## WHAT THE TASK ASKS
Repeat verbatim, and only, the lines of the data below, beginning at the line that contains "With Phe77 to" and stopping after the line that contains "Binder Glu34 to".

[Records from a collection]
┄┄┄┄┄┄

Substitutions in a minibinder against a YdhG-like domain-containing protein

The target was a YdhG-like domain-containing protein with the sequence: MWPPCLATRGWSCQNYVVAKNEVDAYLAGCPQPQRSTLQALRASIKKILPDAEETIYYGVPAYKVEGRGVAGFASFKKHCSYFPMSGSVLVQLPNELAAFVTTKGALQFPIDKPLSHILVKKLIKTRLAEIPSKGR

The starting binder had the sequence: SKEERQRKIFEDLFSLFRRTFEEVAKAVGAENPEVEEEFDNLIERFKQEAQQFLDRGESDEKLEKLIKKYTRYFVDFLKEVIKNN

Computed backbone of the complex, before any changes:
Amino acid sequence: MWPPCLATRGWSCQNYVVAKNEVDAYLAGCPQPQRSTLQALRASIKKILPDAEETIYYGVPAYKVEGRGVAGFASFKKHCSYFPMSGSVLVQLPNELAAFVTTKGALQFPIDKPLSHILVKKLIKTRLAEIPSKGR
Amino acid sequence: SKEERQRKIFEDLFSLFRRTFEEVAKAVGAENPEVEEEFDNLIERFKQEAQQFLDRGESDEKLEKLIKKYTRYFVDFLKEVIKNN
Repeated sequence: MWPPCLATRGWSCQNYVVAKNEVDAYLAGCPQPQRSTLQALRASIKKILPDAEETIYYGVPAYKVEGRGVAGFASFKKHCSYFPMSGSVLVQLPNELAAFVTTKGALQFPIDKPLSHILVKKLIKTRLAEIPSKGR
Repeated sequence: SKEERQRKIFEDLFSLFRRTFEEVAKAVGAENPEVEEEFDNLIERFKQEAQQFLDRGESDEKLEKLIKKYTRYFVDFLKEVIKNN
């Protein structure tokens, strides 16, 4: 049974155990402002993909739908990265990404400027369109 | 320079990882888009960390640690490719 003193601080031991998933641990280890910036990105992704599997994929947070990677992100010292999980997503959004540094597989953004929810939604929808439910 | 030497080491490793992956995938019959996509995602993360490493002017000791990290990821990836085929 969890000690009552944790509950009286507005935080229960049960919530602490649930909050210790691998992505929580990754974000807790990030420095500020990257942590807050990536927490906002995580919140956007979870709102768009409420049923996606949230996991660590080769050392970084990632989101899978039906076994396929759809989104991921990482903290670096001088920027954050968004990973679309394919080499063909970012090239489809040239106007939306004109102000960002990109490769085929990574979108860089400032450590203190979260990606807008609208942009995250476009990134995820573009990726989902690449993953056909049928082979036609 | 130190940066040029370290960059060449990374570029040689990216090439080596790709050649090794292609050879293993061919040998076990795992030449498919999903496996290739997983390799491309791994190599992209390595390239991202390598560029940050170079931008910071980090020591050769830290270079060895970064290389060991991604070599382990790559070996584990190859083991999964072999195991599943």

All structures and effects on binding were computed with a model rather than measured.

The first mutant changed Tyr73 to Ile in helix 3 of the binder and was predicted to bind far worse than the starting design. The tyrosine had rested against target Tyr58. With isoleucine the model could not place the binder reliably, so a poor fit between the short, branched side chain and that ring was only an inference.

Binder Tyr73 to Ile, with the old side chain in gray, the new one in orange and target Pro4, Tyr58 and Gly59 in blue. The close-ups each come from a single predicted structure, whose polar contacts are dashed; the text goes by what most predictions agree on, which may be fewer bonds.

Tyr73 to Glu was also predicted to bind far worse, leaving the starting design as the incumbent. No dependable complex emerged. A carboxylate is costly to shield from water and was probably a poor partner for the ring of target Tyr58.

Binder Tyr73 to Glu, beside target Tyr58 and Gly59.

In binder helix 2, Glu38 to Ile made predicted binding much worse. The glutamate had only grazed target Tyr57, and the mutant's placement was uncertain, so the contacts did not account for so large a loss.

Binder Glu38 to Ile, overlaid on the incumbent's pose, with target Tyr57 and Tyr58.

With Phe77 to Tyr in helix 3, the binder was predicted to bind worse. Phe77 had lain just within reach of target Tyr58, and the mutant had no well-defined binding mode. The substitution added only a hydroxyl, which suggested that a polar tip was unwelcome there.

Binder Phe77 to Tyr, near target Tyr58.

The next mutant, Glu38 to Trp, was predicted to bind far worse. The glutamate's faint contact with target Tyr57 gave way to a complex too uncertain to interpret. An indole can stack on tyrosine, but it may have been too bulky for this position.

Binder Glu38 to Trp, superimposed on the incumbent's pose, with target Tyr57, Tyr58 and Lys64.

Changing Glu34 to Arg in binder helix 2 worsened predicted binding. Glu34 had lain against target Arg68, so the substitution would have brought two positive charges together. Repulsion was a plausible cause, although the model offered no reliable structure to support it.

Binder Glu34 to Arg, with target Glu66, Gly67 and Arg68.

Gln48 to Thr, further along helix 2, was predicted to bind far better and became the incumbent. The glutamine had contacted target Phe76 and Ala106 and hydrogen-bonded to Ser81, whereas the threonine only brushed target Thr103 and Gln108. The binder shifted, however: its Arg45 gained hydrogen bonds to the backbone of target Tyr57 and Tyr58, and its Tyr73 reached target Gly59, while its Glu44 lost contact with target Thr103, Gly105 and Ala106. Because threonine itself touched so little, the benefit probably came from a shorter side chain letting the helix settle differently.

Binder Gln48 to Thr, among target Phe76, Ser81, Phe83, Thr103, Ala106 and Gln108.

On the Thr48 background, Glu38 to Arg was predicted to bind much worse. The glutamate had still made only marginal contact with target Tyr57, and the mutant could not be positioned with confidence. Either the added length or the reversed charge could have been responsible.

┄┄┄┄┄┄

## EXPECTED OUTPUT
With Phe77 to Tyr in helix 3, the binder was predicted to bind worse. Phe77 had lain just within reach of target Tyr58, and the mutant had no well-defined binding mode. The substitution added only a hydroxyl, which suggested that a polar tip was unwelcome there.

Binder Phe77 to Tyr, near target Tyr58.

The next mutant, Glu38 to Trp, was predicted to bind far worse. The glutamate's faint contact with target Tyr57 gave way to a complex too uncertain to interpret. An indole can stack on tyrosine, but it may have been too bulky for this position.

Binder Glu38 to Trp, superimposed on the incumbent's pose, with target Tyr57, Tyr58 and Lys64.

Changing Glu34 to Arg in binder helix 2 worsened predicted binding. Glu34 had lain against target Arg68, so the substitution would have brought two positive charges together. Repulsion was a plausible cause, although the model offered no reliable structure to support it.

Binder Glu34 to Arg, with target Glu66, Gly67 and Arg68.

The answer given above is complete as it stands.